[Assigned task]
Copy the first line of the material below and every later line through the line containing "In silico complex, binder", without any other output.

[Given entries]
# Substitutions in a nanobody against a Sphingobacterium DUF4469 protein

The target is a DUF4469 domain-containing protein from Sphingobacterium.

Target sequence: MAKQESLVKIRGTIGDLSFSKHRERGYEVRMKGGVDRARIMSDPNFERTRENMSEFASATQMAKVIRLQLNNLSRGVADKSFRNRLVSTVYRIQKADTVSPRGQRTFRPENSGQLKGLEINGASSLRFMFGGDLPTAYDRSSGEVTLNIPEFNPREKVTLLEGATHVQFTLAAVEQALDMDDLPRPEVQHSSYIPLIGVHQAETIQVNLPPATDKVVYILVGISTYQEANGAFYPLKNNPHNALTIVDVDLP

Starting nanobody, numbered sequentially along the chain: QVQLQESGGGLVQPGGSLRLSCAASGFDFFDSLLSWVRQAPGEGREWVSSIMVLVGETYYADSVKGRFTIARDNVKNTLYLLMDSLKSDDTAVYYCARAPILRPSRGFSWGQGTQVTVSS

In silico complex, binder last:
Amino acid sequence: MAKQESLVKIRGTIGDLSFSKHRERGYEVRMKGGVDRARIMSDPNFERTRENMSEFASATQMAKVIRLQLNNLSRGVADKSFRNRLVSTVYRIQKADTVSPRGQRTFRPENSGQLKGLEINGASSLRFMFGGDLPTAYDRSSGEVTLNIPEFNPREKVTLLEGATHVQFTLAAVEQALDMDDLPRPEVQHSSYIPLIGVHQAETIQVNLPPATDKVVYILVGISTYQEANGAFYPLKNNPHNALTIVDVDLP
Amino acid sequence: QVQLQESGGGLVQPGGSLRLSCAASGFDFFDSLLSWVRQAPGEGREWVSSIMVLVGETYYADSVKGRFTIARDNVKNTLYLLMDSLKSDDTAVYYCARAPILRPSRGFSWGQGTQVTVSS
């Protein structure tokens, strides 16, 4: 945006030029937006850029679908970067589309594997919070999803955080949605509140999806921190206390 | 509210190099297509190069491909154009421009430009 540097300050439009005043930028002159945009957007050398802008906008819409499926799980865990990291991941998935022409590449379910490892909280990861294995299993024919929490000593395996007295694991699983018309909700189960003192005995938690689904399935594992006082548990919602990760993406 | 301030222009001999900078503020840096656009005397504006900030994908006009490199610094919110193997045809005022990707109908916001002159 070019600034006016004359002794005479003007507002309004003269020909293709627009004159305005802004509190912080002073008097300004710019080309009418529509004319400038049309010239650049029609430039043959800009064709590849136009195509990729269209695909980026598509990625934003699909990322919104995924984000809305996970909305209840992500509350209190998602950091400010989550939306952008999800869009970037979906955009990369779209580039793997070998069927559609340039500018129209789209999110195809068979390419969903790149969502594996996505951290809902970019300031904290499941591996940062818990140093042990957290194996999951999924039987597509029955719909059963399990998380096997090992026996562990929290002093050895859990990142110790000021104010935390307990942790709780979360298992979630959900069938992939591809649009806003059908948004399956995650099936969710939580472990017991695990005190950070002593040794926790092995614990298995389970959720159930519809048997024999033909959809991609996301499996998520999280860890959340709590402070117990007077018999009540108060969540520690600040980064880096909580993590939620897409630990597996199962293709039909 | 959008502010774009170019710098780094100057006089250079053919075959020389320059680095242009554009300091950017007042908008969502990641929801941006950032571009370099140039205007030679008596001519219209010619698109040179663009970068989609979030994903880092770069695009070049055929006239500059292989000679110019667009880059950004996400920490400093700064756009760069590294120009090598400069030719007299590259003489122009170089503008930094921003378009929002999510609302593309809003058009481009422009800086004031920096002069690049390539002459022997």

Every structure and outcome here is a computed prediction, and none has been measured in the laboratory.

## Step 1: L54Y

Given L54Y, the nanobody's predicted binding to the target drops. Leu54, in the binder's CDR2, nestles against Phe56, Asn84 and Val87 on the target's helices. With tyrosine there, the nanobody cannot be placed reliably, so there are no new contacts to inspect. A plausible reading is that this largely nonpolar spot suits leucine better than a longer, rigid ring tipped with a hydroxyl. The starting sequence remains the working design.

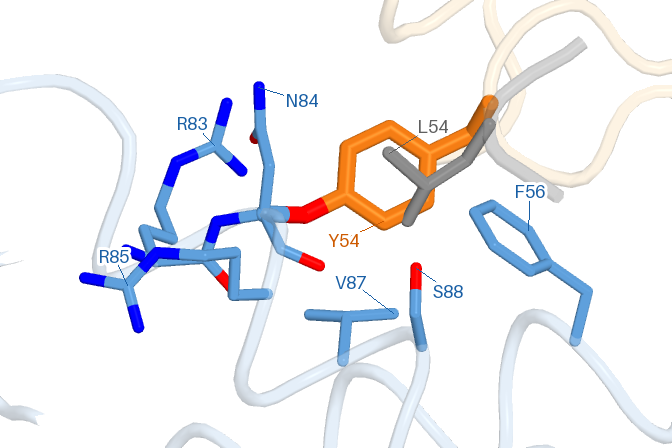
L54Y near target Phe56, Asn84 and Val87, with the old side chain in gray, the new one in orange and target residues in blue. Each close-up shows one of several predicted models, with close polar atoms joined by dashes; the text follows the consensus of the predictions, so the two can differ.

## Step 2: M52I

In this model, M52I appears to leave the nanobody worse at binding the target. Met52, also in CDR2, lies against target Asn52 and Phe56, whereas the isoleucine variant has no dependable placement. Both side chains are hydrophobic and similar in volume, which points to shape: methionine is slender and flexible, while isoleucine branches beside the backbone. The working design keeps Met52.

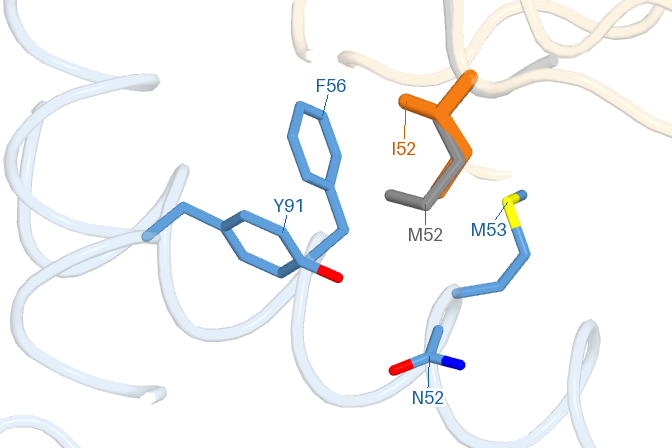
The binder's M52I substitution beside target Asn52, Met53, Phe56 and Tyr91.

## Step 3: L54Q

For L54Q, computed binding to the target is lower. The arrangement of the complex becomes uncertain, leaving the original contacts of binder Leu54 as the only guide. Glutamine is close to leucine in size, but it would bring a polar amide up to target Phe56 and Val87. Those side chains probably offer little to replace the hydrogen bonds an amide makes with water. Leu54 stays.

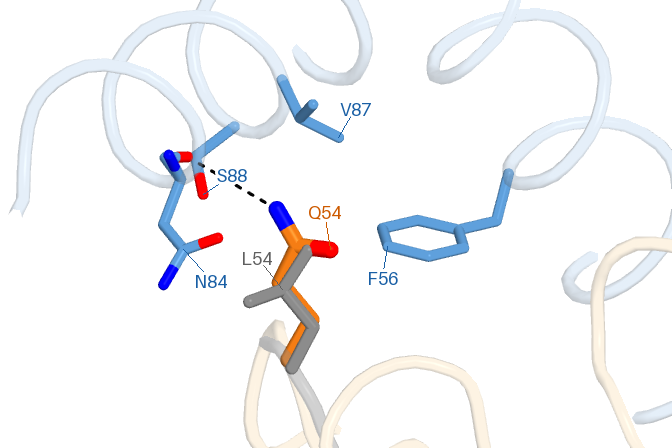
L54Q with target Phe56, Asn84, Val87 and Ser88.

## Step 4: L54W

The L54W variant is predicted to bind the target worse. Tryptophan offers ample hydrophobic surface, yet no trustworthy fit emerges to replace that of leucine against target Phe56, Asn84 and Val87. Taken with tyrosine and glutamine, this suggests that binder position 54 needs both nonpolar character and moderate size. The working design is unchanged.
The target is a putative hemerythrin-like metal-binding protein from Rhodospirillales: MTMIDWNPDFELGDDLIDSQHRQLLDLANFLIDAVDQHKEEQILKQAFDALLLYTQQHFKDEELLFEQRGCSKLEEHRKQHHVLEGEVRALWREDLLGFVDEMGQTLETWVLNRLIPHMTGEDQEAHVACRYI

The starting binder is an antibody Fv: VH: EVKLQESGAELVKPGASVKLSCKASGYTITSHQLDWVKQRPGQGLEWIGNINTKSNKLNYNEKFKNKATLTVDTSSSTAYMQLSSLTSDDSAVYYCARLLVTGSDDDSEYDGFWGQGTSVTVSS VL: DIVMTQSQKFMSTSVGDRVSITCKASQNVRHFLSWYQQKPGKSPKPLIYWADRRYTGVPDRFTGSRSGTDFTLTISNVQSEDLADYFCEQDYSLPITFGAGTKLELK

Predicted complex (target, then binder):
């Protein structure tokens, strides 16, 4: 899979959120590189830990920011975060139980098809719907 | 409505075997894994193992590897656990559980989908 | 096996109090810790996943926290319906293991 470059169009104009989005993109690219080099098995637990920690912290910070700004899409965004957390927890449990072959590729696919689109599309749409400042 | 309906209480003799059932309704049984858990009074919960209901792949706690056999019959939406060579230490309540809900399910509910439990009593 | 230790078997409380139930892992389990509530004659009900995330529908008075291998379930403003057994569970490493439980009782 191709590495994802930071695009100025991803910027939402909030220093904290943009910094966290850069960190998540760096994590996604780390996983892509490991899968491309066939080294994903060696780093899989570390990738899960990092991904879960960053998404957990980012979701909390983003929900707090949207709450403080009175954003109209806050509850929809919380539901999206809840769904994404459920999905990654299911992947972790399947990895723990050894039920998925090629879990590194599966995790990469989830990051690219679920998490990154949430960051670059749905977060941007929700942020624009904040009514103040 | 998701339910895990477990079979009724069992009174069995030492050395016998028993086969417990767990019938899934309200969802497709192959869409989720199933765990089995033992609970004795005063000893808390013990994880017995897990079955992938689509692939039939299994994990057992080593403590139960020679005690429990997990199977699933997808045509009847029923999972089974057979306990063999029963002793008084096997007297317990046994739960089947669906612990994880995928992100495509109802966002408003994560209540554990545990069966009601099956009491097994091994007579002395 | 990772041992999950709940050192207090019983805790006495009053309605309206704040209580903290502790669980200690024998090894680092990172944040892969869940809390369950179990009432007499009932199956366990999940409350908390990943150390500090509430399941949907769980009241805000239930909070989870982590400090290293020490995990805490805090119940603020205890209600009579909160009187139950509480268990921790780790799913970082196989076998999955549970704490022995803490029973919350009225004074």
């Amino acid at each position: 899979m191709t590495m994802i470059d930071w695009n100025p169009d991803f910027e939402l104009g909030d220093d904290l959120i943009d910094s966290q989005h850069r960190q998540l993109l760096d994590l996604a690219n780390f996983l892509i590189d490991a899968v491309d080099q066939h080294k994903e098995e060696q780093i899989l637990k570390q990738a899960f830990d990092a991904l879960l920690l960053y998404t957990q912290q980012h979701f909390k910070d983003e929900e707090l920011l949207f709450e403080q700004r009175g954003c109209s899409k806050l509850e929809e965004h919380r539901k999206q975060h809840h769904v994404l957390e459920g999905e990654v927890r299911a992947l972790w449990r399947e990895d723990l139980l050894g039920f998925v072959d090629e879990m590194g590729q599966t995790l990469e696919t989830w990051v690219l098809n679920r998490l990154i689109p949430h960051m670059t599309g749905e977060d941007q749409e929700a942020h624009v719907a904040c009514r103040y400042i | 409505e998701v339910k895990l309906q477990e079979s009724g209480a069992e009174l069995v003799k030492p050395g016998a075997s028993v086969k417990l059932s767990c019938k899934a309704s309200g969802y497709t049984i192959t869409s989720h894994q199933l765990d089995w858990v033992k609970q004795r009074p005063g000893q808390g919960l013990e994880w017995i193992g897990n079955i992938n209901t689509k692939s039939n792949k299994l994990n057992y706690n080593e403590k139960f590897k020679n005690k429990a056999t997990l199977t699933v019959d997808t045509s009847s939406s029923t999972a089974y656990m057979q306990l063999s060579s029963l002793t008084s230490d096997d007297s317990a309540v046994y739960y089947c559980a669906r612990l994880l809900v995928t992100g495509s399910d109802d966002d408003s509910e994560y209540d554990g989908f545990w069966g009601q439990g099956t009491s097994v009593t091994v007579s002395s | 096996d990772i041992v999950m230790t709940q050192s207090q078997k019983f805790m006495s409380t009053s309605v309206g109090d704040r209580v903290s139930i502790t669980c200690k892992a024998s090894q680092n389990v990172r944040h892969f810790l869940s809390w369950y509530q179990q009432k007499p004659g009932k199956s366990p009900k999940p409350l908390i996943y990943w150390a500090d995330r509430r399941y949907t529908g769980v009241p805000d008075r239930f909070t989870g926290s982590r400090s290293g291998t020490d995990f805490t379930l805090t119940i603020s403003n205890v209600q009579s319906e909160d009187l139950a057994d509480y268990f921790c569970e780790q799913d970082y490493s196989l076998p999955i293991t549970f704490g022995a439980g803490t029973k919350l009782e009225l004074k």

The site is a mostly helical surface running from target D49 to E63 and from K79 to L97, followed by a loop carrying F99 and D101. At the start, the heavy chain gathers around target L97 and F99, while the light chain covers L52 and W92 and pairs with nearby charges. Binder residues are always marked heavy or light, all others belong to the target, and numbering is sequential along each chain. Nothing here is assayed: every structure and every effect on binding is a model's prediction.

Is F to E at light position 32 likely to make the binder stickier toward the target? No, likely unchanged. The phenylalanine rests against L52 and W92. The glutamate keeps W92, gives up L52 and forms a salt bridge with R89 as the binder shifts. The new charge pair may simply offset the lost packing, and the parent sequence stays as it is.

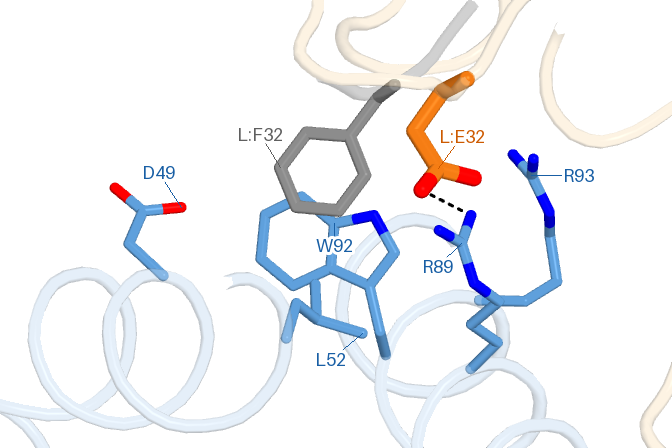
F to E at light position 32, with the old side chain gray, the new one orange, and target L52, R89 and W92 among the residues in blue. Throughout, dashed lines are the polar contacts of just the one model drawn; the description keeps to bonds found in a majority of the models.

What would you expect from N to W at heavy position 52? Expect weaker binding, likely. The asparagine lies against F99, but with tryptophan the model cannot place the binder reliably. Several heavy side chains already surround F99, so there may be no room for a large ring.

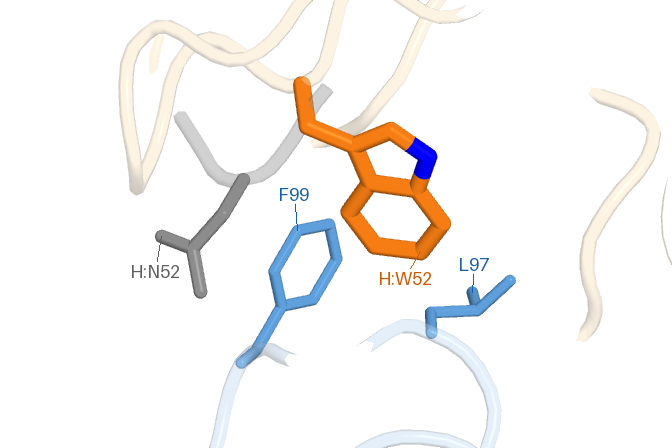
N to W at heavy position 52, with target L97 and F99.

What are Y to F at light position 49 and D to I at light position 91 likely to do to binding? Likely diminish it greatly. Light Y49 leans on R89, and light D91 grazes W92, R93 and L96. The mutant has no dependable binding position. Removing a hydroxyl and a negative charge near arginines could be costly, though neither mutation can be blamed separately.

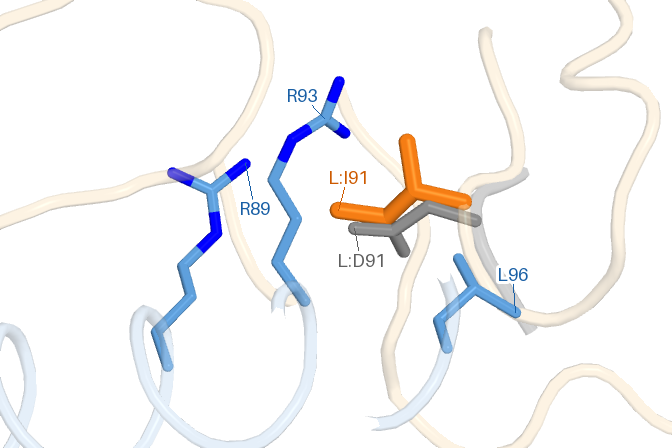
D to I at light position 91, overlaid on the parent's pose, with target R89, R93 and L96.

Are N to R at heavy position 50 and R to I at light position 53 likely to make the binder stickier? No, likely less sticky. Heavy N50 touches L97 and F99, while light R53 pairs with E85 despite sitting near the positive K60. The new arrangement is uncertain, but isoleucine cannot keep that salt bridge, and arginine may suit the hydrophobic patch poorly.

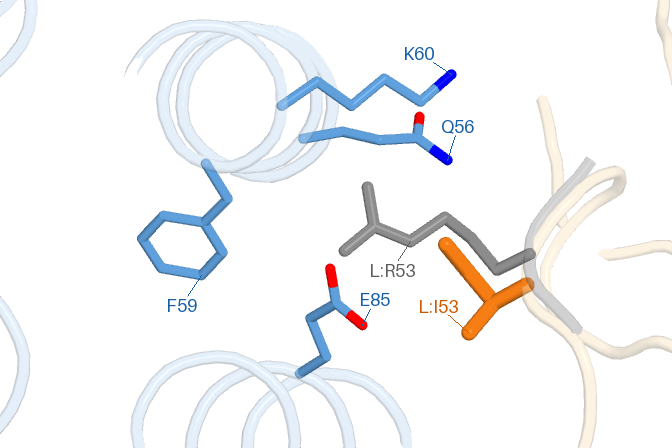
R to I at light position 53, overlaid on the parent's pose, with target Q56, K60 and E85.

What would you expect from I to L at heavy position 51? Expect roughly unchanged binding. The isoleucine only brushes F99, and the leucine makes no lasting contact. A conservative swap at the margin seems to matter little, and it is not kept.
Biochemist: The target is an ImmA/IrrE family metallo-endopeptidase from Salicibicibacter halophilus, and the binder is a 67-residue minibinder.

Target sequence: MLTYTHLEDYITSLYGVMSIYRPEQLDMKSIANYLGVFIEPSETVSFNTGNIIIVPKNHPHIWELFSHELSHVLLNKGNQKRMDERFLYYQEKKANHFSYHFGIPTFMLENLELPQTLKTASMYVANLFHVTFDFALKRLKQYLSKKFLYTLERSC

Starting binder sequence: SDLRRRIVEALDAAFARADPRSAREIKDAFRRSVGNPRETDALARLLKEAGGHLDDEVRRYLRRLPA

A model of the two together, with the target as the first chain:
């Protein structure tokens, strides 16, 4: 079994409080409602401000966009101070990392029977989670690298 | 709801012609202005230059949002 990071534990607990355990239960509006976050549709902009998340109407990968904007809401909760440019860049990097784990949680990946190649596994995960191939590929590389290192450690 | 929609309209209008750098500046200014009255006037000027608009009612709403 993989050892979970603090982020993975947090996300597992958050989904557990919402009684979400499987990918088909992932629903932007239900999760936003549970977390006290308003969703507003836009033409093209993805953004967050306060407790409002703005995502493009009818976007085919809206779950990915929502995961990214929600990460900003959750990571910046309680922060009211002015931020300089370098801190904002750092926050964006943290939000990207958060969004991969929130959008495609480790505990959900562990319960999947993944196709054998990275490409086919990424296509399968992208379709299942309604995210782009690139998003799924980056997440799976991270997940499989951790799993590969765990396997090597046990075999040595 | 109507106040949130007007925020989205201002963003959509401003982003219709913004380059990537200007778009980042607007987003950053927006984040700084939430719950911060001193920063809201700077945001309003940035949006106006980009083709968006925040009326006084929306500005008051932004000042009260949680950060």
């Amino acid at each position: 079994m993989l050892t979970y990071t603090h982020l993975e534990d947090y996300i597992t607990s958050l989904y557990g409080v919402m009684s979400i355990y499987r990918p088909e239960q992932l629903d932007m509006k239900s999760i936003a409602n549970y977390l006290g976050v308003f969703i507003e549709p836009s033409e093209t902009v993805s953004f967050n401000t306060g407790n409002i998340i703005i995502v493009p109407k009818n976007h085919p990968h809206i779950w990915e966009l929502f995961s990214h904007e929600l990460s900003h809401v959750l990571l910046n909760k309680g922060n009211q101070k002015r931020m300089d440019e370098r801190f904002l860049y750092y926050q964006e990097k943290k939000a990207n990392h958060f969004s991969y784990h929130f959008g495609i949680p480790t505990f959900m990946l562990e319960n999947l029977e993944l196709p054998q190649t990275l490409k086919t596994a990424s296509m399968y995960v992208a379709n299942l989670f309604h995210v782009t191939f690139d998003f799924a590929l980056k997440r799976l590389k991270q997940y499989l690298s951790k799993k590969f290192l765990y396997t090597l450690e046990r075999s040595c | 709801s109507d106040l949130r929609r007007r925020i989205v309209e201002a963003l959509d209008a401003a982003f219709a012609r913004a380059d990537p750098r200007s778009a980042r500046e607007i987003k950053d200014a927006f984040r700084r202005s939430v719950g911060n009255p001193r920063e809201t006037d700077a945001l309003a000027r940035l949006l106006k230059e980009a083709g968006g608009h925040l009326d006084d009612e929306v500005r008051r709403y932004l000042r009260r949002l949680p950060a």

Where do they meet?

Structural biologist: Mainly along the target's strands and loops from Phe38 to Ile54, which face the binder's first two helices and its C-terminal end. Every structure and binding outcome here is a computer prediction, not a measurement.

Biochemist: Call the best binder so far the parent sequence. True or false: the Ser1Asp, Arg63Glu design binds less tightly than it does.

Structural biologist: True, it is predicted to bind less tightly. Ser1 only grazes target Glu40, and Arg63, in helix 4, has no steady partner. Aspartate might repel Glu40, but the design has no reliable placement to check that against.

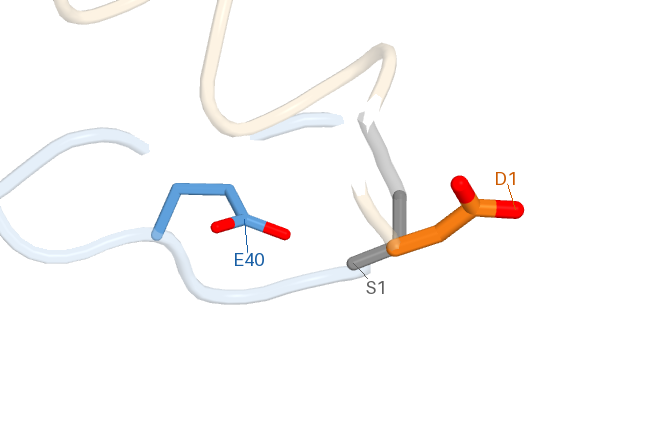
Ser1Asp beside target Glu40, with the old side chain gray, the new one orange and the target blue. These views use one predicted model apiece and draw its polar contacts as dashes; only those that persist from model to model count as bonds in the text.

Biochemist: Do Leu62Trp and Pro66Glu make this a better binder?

[Answer area]
# Substitutions in a nanobody against a Sphingobacterium DUF4469 protein

The target is a DUF4469 domain-containing protein from Sphingobacterium.

Target sequence: MAKQESLVKIRGTIGDLSFSKHRERGYEVRMKGGVDRARIMSDPNFERTRENMSEFASATQMAKVIRLQLNNLSRGVADKSFRNRLVSTVYRIQKADTVSPRGQRTFRPENSGQLKGLEINGASSLRFMFGGDLPTAYDRSSGEVTLNIPEFNPREKVTLLEGATHVQFTLAAVEQALDMDDLPRPEVQHSSYIPLIGVHQAETIQVNLPPATDKVVYILVGISTYQEANGAFYPLKNNPHNALTIVDVDLP

Starting nanobody, numbered sequentially along the chain: QVQLQESGGGLVQPGGSLRLSCAASGFDFFDSLLSWVRQAPGEGREWVSSIMVLVGETYYADSVKGRFTIARDNVKNTLYLLMDSLKSDDTAVYYCARAPILRPSRGFSWGQGTQVTVSS

In silico complex, binder last:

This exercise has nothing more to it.